Regardless of the violence of Hamas’s assault on southern Israel on October 7 and the brutal Israeli invasion of Gaza that adopted, Mansour holds on to that hope for peace and equality.
“I’m not Hamas. Hamas came yesterday and I’ve been here for many years. Hamas came because of the occupation. And my friends and the Palestinian people — they are very peaceful. They hate fighting. They hate war. It’s not that we love to make wars. We hate it and would love to live as normal human beings — in peace. That’s our ultimate aim.”
So what’s the artist to do in occasions of battle or battle, I requested him. He’s been at it for 50 years, capturing the spirit of Palestinian wrestle and sumud.

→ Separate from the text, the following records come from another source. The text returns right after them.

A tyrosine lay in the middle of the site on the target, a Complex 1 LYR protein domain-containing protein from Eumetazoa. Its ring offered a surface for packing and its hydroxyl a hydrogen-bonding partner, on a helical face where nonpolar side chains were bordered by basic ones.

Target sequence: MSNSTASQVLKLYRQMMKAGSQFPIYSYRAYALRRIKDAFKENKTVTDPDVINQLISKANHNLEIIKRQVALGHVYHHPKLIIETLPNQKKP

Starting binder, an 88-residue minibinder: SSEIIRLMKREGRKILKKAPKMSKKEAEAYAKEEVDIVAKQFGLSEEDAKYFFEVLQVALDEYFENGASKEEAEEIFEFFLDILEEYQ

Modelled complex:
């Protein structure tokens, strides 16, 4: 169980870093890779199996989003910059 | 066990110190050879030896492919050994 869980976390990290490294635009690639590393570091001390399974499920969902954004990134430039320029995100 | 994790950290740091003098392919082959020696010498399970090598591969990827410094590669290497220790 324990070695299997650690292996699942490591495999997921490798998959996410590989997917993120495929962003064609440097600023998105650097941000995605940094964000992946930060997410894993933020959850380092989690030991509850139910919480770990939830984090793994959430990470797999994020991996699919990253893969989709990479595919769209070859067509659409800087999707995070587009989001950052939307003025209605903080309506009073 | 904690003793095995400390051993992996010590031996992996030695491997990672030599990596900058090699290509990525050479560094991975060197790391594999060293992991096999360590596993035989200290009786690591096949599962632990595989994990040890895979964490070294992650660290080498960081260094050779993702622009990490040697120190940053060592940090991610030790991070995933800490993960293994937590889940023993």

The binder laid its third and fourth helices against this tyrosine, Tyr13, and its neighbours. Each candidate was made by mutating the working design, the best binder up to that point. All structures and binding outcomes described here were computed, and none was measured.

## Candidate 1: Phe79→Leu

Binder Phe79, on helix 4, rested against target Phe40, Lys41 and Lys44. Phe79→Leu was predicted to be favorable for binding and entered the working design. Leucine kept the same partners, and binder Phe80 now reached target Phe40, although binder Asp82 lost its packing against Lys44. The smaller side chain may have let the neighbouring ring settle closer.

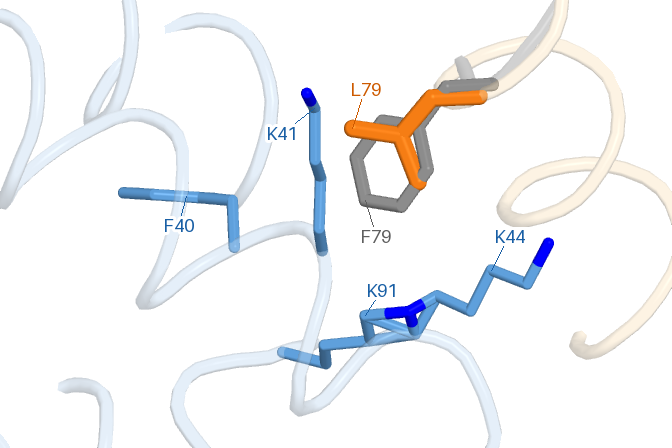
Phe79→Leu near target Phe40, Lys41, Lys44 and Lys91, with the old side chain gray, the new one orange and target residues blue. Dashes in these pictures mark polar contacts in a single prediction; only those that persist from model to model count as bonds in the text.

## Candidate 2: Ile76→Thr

“In my case,” he replied, “I believe I’m siding with the appropriate facet of historical past and I’m doing my finest in my skill to indicate that. I don’t suppose there’s a formulation for what artists ought to do. However they need to be truthful with their emotions, and they need to really feel with different folks. I can simply go and work in my studio and neglect about anything and make flowers and good ladies and make exhibitions and promote and so forth. However that’s not how I’m constructed. And artists mustn’t try this. They need to be extra energetic of their society.
“I believe in art as a social instrument, not as decoration for wealthy people’s houses.”